As you know, achieving justice between groups and regions has always been at the heart of my political, economic and social policy. It is the ultimate goal of the initiatives and large-scale projects I have launched. The main objective is to improve the daily life of our citizens, in an environment characterized by justice, equity, human dignity and equal opportunity.
These values and principles are enshrined in the Constitution. The aim is to help bring about a society committed to solidarity, in which all citizens enjoy security, freedom, dignity, equality and social justice – one in which rights and obligations go hand in hand.
However grand ambitions may be, and whatever commitment one may show, the achievement of social and inter-regional justice remains a long, arduous process in all countries. It requires regular evaluation of outcomes and continuous updating of long-term objectives, as well as the development of implementation means and mechanisms.

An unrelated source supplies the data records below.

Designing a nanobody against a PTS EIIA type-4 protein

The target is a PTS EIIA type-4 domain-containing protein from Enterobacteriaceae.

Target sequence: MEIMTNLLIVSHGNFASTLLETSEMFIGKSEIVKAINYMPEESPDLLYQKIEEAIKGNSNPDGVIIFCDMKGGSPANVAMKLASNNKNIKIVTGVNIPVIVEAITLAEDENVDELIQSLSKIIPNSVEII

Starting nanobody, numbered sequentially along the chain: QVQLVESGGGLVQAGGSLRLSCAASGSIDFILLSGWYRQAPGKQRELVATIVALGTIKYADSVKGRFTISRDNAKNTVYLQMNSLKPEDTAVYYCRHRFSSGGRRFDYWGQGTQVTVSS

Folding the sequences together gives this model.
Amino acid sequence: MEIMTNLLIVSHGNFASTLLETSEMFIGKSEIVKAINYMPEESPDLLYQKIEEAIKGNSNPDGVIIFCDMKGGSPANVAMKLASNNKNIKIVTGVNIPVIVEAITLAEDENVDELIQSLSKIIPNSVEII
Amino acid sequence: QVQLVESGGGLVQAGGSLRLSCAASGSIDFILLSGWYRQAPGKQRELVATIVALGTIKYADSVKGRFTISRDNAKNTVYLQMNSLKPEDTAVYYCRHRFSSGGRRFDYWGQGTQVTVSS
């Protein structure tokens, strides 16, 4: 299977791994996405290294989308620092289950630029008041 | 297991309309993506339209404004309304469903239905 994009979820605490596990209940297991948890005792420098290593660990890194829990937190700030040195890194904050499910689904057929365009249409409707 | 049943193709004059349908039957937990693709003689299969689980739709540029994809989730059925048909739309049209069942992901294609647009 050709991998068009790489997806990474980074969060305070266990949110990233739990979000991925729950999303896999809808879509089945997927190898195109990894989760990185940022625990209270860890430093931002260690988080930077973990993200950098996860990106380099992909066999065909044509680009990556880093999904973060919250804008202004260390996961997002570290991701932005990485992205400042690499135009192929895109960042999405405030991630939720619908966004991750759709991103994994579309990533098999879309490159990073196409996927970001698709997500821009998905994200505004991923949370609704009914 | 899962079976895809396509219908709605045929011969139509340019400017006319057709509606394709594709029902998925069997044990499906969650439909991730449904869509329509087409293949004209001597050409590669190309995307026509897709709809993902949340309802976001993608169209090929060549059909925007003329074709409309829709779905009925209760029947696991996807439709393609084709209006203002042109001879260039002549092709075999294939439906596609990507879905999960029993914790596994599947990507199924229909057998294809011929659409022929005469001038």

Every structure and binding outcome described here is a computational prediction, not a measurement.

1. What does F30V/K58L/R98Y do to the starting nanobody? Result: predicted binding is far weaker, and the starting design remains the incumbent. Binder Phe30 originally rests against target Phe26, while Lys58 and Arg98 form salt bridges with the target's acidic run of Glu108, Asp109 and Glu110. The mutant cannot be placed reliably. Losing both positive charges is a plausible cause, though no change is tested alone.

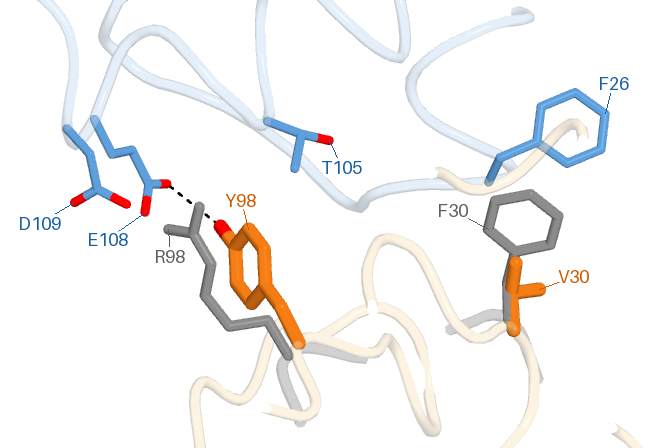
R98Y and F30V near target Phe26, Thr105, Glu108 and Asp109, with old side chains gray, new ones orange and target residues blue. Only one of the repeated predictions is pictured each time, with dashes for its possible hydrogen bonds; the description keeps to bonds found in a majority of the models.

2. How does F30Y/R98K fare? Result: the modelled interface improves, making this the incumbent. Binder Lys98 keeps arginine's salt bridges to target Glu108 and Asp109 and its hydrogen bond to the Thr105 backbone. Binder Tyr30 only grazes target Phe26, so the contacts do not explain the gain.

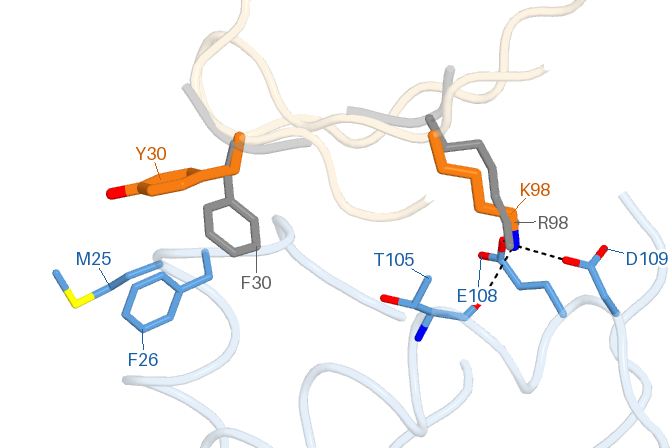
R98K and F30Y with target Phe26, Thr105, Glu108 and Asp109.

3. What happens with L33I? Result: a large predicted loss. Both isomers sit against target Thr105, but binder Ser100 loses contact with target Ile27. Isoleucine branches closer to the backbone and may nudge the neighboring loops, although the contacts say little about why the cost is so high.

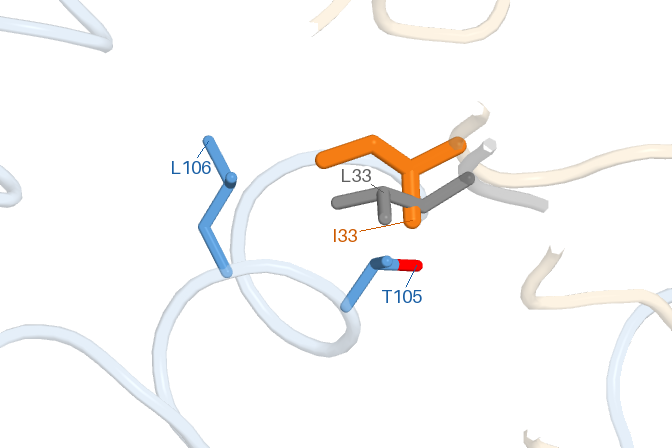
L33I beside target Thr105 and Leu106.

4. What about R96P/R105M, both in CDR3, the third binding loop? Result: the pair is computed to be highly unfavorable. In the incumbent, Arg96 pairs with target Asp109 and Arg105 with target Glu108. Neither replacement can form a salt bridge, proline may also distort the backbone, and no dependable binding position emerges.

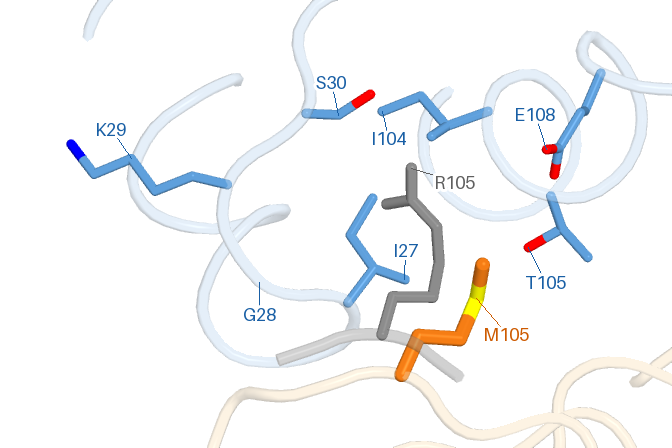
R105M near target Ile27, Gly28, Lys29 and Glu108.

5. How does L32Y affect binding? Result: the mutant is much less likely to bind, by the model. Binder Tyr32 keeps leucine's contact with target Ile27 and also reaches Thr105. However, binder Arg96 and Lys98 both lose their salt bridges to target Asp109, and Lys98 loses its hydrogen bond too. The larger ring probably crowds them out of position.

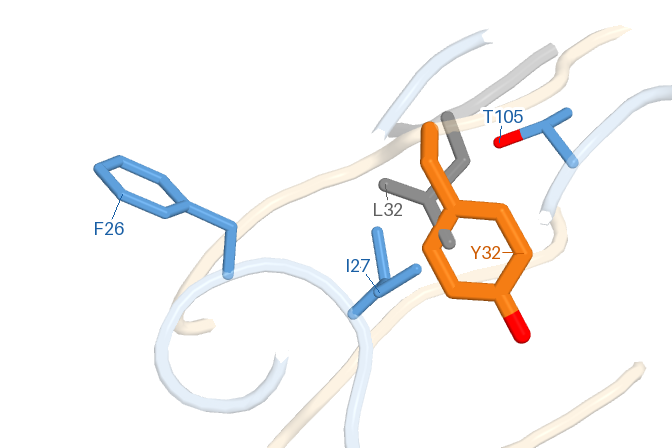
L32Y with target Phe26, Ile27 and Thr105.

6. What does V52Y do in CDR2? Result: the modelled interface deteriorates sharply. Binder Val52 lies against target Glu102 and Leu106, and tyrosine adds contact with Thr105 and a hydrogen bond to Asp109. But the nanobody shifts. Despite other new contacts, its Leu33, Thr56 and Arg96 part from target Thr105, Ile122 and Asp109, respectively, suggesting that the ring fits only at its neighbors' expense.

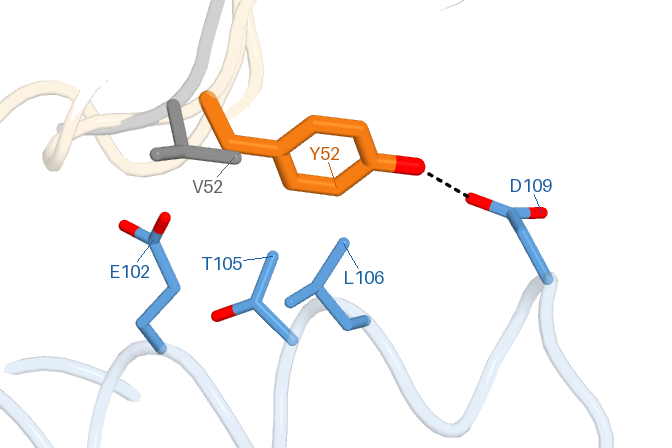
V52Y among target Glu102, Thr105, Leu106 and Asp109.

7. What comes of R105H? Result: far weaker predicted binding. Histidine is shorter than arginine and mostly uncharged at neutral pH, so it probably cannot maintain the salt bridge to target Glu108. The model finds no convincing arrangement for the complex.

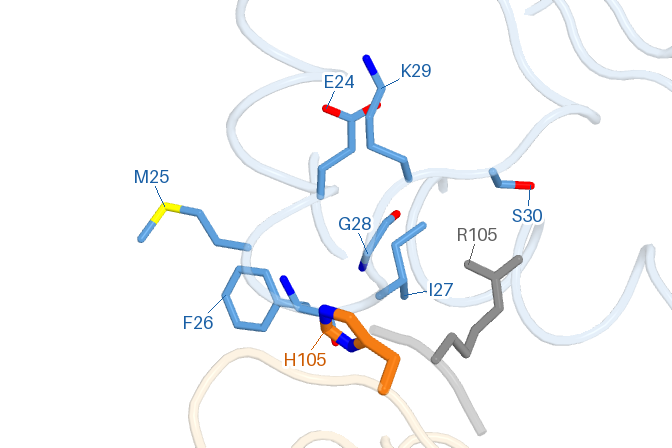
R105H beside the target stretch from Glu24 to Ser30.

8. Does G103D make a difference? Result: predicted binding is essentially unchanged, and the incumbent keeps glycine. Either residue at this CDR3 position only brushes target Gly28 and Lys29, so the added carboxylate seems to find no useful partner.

During its first session, the Forum sought to contribute to this objective through the adoption of the Rabat Declaration on Social Justice. In the same vein, the House of Councilors continued to be engaged in the preparation, on a participatory basis, of the Moroccan model for social and inter-regional justice.
I am sure you realize that the achievement of social justice requires that a number of key factors be kept in mind. They need to be addressed in a serious, objective and innovative way, particularly the following:
the problem of social and inter-regional disparities and the link with the constraints weighing on the management of tax and social security systems;
the issue of universal access to basic social services and facilities, this being one of the pillars of social justice;
the need to have institutions that are imbued with the values of solidarity and social justice and that contribute to solving citizens’ real problems and responding to their concerns and urgent demands.
Ladies and Gentlemen,
These are some of the challenges to be tackled in order to achieve social justice – a goal closely related to the development model used. We are aware of the close correlation between the promotion of development and the efficiency of the administrative system.
I am sure you will address these and other issues in a wise, clear-sighted, objective and impartial manner, while being invariably guided by the desire to serve the common good.
I hope this session of your Forum will lead to practical proposals and recommendations which will contribute to the formulation of an efficient, effective development model that fulfills the needs of Moroccans, achieves the desired social justice and helps us keep abreast of the changes unfolding in Morocco and the world at large.
I wish your conference every success.
Wassalamu alaikum warahmatullah wabarakatuh.”